Littérature et voix Tziganes ( résumé), par Marie-Dominique Wicker (IUFM de Versailles)
Le peuple tsigane (cinquante millions dispersés dans tous
les pays) offrirait-il une possible modalité de la citoyenneté du
monde ? Il revendique auprès de l'O.N.U. la reconnaissance de
«nation sans Etat». Les Gajé (les non-tsiganes) savent peu que les
Roms, de tradition orale, ont fait leur entrée dans la littérature
écrite et que leurs écrivains sont passeurs désormais de leurs
valeurs fondatrices. C'est par le biais d'une certaine poétique
des voix narratives qu'ils nous initient à tous les aspects de
leur culture.
Étude : La conférence pédagogique : un idéal type de la République ( résumé), par Hervé Terral (IUFM de Toulouse)
La conférence «pédagogique» trouve de lointains modèles
dans les réunions savantes du XVIIIe siècle, les associations
d'éducation populaire du XIXe, les «retraites»
religieuses. D'abord conçue comme échange de points de vue entre
les maîtres et consolidation de leurs savoirs, elle devint
rapidement un moyen de contrôle aux mains des inspecteurs, puis de
«normalisation» républicaine et laïque des instituteurs de la
Troisième République. L'enseignement secondaire lui demeura
toujours réfractaire ; elle constitua en revanche un instrument
efficace de la constitution de la culture de l'école
primaire.
Correspondance : L'éducation incessante : Philosophie et Pédagogie chez
Jean-Marie Guyau ( résumé), par Jordi Riba (Université de Gerone)

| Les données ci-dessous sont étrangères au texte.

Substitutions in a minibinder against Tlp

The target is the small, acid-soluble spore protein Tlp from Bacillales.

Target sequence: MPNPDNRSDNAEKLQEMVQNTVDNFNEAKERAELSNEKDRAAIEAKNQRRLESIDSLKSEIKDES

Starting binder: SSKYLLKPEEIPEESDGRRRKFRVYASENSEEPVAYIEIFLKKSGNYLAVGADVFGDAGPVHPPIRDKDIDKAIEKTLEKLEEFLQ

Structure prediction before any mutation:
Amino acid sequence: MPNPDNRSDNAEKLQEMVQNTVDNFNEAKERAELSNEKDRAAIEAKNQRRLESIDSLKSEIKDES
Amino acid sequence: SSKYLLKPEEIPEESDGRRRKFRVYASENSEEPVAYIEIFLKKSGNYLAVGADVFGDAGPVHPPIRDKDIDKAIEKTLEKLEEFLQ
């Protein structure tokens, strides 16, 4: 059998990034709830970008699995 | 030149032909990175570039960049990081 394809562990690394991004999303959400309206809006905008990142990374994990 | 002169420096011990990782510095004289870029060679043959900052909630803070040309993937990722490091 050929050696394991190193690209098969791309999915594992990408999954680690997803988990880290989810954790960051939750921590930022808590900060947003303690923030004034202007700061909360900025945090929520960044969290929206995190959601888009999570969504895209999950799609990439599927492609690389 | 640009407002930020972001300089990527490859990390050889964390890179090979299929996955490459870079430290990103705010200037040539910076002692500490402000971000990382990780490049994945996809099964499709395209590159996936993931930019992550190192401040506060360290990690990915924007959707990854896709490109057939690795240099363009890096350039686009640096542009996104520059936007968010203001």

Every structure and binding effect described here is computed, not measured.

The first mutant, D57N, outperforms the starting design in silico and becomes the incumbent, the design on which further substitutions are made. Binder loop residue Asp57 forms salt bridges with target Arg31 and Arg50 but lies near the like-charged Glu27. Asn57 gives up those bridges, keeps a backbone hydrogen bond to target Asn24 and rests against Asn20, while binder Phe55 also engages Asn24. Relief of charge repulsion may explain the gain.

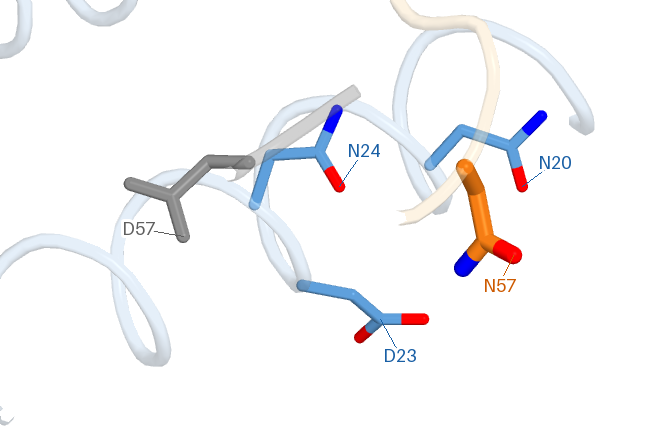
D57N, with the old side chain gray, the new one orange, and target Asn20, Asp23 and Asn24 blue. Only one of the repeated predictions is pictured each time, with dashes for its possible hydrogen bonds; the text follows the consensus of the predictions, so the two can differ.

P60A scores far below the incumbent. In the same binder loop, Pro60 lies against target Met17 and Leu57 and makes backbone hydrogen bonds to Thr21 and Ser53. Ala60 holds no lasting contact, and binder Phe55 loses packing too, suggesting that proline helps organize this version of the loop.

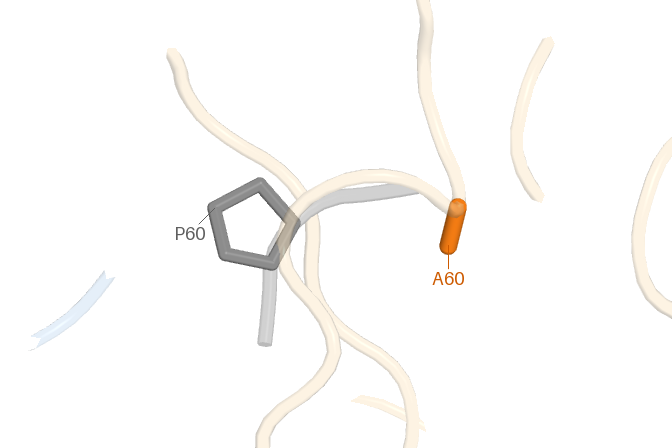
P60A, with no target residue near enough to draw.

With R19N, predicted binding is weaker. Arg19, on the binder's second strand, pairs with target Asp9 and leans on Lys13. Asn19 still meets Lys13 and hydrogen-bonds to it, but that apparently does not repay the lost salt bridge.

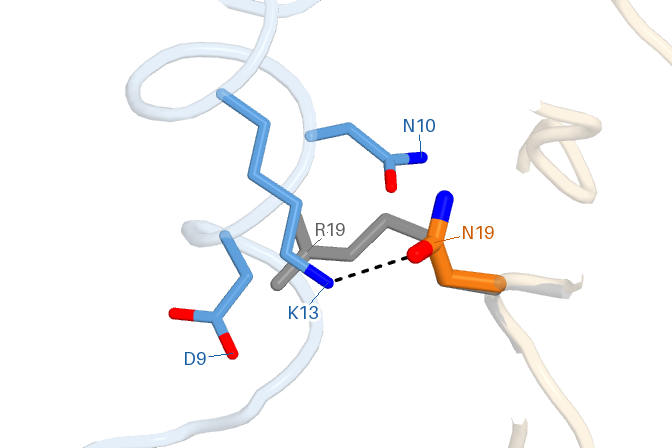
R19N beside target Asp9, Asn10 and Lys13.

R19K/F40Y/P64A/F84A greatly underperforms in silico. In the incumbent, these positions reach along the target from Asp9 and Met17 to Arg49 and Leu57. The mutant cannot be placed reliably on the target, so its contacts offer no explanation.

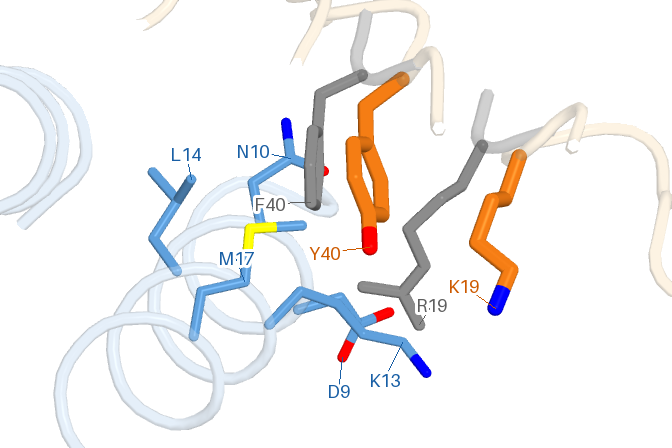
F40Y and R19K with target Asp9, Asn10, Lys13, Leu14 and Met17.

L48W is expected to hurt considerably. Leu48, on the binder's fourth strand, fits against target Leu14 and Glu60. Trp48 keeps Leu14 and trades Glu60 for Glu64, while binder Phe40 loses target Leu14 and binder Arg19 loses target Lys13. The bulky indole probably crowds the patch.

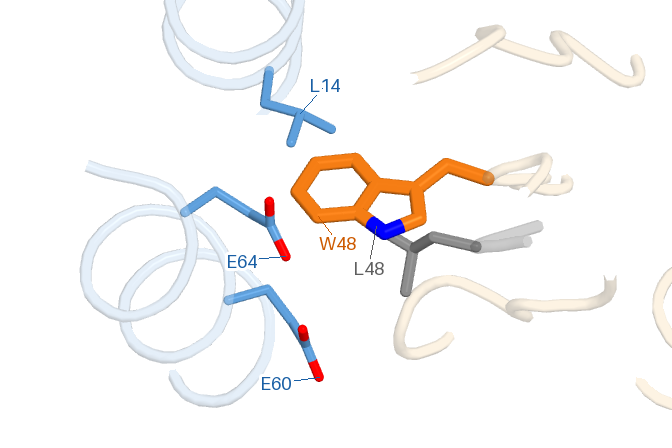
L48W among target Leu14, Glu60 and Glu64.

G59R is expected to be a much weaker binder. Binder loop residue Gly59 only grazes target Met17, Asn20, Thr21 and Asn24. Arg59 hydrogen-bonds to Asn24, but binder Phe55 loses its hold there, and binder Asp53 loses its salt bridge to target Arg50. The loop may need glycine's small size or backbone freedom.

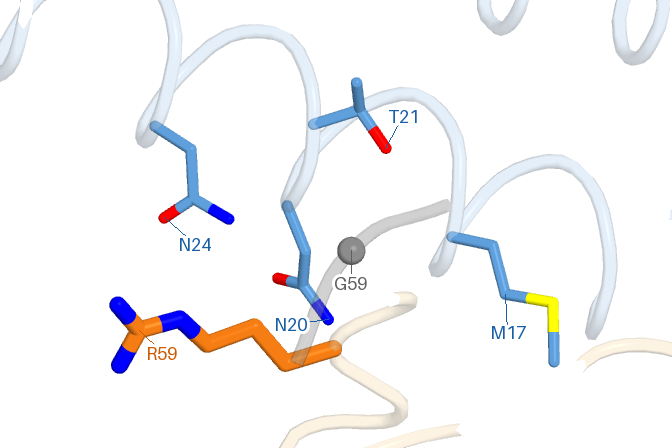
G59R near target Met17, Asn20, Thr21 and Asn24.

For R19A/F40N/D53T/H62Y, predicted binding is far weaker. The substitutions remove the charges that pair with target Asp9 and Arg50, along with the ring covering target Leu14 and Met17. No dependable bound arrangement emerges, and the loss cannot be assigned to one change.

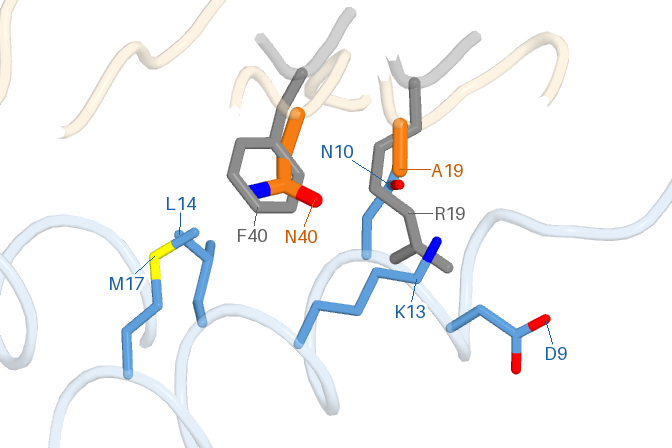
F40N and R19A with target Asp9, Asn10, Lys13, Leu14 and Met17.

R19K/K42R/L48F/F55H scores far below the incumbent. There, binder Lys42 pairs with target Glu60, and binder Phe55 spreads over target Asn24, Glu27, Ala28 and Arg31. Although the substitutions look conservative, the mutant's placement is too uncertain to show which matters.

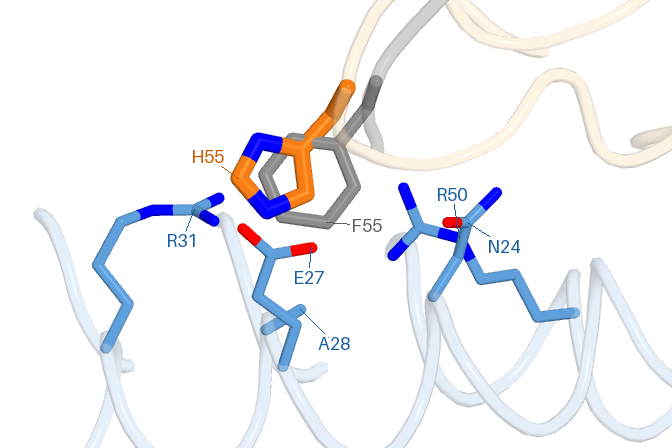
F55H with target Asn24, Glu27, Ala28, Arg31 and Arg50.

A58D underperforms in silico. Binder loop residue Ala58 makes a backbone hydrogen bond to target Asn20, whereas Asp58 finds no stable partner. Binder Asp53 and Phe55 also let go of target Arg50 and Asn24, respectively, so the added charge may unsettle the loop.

J.-M. Guyau est au carrefour de plusieurs époques. Sa
brève existence (1854-1887) lui permit cependant de connaître le
Second Empire, la Commune, l'invasion allemande, la progressive
installation de la Troisième République. Héritier de Platon et de
Kant, il subit aussi l'influence de Comte, Spencer, ou
Nietzsche. Ses thèses sur l'éducation lui valurent une audience
internationale : adossées à une philosophie morale, elles veulent
faire la synthèse entre les idéaux classiques, les points de vue
nouveaux de la sociologie spencérienne, les choix libertaires de
Tostoï : un souci les rassemble, l'éducation doit permettre aux
jeunes générations d'affronter dans les meilleures conditions un
monde nouveau, complexe et difficile.